Work item
Exactly as written, return the entries below, minus any pictures.

(Records from a data collection)
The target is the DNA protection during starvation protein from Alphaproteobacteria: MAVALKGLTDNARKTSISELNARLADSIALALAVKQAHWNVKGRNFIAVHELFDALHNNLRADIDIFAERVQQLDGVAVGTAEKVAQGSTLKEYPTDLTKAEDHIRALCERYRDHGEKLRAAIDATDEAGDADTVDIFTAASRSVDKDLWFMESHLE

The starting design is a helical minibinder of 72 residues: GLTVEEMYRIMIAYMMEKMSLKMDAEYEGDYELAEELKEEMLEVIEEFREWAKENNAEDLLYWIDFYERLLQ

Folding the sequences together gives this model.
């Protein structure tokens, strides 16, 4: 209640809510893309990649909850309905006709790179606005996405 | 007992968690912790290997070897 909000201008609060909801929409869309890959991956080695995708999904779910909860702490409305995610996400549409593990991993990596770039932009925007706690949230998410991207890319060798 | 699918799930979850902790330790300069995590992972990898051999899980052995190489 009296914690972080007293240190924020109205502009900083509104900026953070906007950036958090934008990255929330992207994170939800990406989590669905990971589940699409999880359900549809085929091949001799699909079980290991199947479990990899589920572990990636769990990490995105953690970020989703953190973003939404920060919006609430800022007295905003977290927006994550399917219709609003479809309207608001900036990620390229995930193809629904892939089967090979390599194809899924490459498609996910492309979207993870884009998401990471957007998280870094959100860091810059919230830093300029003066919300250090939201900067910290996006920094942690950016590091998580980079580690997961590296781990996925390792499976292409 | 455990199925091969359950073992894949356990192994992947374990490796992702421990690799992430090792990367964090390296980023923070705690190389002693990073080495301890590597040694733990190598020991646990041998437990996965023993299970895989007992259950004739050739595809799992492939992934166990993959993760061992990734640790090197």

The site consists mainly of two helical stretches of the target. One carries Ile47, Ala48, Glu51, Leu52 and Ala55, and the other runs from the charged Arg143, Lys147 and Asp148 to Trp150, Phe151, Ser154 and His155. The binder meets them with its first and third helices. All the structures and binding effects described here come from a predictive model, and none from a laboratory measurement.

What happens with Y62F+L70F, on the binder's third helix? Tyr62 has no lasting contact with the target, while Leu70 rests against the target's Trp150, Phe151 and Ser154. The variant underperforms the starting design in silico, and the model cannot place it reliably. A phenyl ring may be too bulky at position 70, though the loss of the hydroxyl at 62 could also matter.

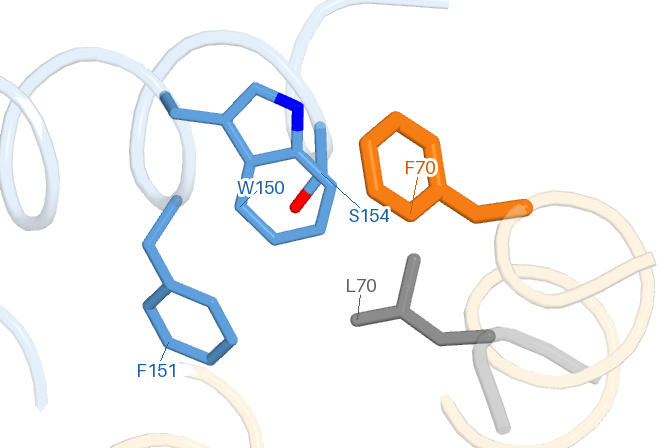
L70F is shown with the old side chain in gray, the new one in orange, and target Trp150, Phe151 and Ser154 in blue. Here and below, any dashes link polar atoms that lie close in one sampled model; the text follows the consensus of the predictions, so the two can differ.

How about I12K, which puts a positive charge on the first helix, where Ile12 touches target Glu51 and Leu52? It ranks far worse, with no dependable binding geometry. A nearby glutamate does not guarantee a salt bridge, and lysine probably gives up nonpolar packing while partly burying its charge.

Reply to the task
The target is the DNA protection during starvation protein from Alphaproteobacteria: MAVALKGLTDNARKTSISELNARLADSIALALAVKQAHWNVKGRNFIAVHELFDALHNNLRADIDIFAERVQQLDGVAVGTAEKVAQGSTLKEYPTDLTKAEDHIRALCERYRDHGEKLRAAIDATDEAGDADTVDIFTAASRSVDKDLWFMESHLE

The starting design is a helical minibinder of 72 residues: GLTVEEMYRIMIAYMMEKMSLKMDAEYEGDYELAEELKEEMLEVIEEFREWAKENNAEDLLYWIDFYERLLQ

Folding the sequences together gives this model.
């Protein structure tokens, strides 16, 4: 209640809510893309990649909850309905006709790179606005996405 | 007992968690912790290997070897 909000201008609060909801929409869309890959991956080695995708999904779910909860702490409305995610996400549409593990991993990596770039932009925007706690949230998410991207890319060798 | 699918799930979850902790330790300069995590992972990898051999899980052995190489 009296914690972080007293240190924020109205502009900083509104900026953070906007950036958090934008990255929330992207994170939800990406989590669905990971589940699409999880359900549809085929091949001799699909079980290991199947479990990899589920572990990636769990990490995105953690970020989703953190973003939404920060919006609430800022007295905003977290927006994550399917219709609003479809309207608001900036990620390229995930193809629904892939089967090979390599194809899924490459498609996910492309979207993870884009998401990471957007998280870094959100860091810059919230830093300029003066919300250090939201900067910290996006920094942690950016590091998580980079580690997961590296781990996925390792499976292409 | 455990199925091969359950073992894949356990192994992947374990490796992702421990690799992430090792990367964090390296980023923070705690190389002693990073080495301890590597040694733990190598020991646990041998437990996965023993299970895989007992259950004739050739595809799992492939992934166990993959993760061992990734640790090197």

The site consists mainly of two helical stretches of the target. One carries Ile47, Ala48, Glu51, Leu52 and Ala55, and the other runs from the charged Arg143, Lys147 and Asp148 to Trp150, Phe151, Ser154 and His155. The binder meets them with its first and third helices. All the structures and binding effects described here come from a predictive model, and none from a laboratory measurement.

What happens with Y62F+L70F, on the binder's third helix? Tyr62 has no lasting contact with the target, while Leu70 rests against the target's Trp150, Phe151 and Ser154. The variant underperforms the starting design in silico, and the model cannot place it reliably. A phenyl ring may be too bulky at position 70, though the loss of the hydroxyl at 62 could also matter.

L70F is shown with the old side chain in gray, the new one in orange, and target Trp150, Phe151 and Ser154 in blue. Here and below, any dashes link polar atoms that lie close in one sampled model; the text follows the consensus of the predictions, so the two can differ.

How about I12K, which puts a positive charge on the first helix, where Ile12 touches target Glu51 and Leu52? It ranks far worse, with no dependable binding geometry. A nearby glutamate does not guarantee a salt bridge, and lysine probably gives up nonpolar packing while partly burying its charge.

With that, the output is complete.